By Chandra Bozelko . . . Harassment and assault of women is a serious problem and we need to correct our culture to eliminate it. But the recall in Santa Clara County, California, of Aaron Persky, the judge who sentenced Brock Turner, isn’t the way to change things.
The Brock Turner debacle raised controversy in 2016 when the former Stanford student, convicted of three felony counts of sexual assault, was sentenced to six months in a county jail, followed by three years of probation. “Obviously, the prison sentence would have a severe impact on him,” Persky said when rejecting the state’s recommended sentence of six years in prison.

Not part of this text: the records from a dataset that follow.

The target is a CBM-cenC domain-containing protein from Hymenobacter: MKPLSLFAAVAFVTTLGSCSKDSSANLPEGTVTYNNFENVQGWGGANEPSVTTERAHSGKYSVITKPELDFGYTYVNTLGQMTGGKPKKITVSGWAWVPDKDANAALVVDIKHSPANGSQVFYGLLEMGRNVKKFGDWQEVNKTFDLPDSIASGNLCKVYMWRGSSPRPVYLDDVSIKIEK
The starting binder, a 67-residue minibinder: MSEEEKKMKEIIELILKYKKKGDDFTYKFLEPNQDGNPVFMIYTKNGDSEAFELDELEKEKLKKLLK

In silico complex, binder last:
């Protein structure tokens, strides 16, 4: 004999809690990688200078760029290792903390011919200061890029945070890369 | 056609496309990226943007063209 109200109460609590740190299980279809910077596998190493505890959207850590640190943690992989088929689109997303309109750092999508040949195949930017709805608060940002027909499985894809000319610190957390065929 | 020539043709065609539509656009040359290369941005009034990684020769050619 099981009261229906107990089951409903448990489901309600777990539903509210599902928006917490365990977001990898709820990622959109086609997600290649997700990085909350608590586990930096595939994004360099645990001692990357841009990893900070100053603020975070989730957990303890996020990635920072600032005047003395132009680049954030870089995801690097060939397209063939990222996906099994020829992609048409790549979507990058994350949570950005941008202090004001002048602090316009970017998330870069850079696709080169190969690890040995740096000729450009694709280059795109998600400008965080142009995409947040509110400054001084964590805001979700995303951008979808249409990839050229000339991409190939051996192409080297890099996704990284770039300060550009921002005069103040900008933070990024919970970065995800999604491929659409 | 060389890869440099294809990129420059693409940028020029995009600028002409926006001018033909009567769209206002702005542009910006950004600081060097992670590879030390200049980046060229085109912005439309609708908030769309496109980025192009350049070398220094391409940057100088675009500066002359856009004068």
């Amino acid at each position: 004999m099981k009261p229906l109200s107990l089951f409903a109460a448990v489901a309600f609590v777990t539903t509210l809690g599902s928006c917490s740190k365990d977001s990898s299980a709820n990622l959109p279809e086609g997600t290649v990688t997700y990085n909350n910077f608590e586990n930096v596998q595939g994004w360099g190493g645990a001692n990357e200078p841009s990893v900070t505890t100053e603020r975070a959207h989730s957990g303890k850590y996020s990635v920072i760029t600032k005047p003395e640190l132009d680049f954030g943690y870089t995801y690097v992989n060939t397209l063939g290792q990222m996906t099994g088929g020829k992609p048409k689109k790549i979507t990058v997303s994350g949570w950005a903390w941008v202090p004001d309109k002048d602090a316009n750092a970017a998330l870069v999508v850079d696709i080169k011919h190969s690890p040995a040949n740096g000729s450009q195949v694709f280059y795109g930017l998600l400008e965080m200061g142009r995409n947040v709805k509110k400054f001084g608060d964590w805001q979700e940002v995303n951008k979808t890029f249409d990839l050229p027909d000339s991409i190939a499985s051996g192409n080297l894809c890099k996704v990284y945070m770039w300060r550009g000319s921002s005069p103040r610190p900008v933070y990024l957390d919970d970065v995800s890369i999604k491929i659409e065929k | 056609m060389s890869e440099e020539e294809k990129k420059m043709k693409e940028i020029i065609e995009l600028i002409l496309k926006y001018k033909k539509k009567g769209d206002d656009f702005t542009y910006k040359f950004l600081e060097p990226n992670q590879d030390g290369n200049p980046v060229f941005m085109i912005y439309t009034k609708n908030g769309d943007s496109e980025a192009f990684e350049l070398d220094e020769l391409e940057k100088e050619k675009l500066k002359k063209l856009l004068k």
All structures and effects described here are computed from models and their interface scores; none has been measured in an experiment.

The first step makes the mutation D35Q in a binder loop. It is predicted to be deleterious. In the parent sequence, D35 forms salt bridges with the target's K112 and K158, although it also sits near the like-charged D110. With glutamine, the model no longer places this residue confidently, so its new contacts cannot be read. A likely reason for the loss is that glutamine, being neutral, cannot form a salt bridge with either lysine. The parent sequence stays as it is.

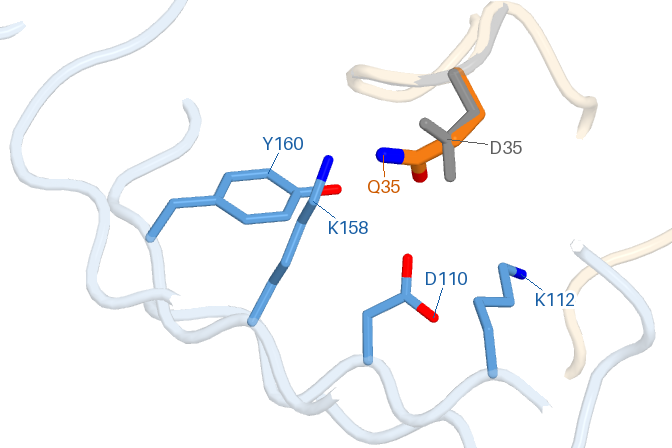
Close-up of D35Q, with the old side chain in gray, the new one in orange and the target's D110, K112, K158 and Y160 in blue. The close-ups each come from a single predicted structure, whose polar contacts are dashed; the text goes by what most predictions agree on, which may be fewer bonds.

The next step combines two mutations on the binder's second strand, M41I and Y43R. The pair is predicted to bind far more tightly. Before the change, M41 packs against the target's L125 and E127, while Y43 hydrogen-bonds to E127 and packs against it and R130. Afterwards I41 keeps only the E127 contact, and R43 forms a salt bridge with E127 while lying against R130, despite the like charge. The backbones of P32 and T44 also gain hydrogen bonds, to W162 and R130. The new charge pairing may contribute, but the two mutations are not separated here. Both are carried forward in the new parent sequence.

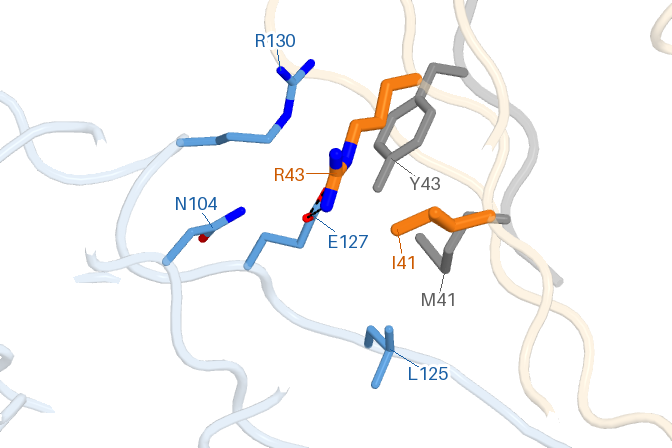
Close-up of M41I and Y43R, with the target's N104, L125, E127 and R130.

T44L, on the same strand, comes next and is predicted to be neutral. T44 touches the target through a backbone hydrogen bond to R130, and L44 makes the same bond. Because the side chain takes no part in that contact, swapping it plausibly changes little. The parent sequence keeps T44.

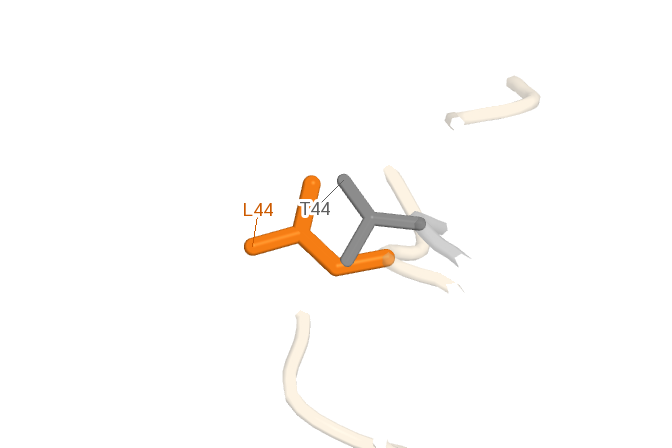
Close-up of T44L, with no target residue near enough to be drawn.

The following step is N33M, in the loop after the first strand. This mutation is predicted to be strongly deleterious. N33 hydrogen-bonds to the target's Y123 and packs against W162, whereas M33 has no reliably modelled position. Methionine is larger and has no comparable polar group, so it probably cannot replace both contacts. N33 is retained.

The backlash against Turner, and by extension, Persky, came mostly from women’s rights activists. It looked and sounded a lot like Attorney General Jeff Sessions’ renewed tough-on-crime agenda announced in 2017: calls for mandatory minimum sentences for sex-based crimes and a sustained effort to remove a judge for, of all things, showing leniency. As someone who was sentenced to 10 years of correctional control (both prison and probation) for nonviolent crimes, Turner’s was a sentence probably better suited for a defendant like me. Knowing that incarceration does little to rehabilitate people, I don’t think Turner or society would have benefited from his spending any more time behind bars other than what Persky ordered.
Removing a judge who’s known for independence and mercy — however misapplied you think that mercy was — only strengthens the prison industrial complex. In order to find easier ways of putting men in prison, including new judges who will sentence convicted sex offenders in prison for long terms, the campaign to stop rape — at least how it’s manifested with the Persky recall — is starting to side more with police and prosecutorial power than women’s rights. Thinking the police and punishment will guide people away from sexual violence is actually not new. Consider that the Violence Against Women Act was actually part of our country’s toughest crime bill in 1994. The concept even has a name; it’s called “carceral feminism” and the #metoo movement has resurrected discussion of it.
This strategy has so backfired that it has resulted in female victims’ being incarcerated during the prosecution of rape cases because the prosecution — and impending punishment — was more important than the victim.
Consider these examples. In 2016, a woman diagnosed with bipolar disorder broke down on the stand as she testified at the Houston trial of the man who raped her. She was the second rape victim the authorities incarcerated in Houston to assure that she appeared at trial.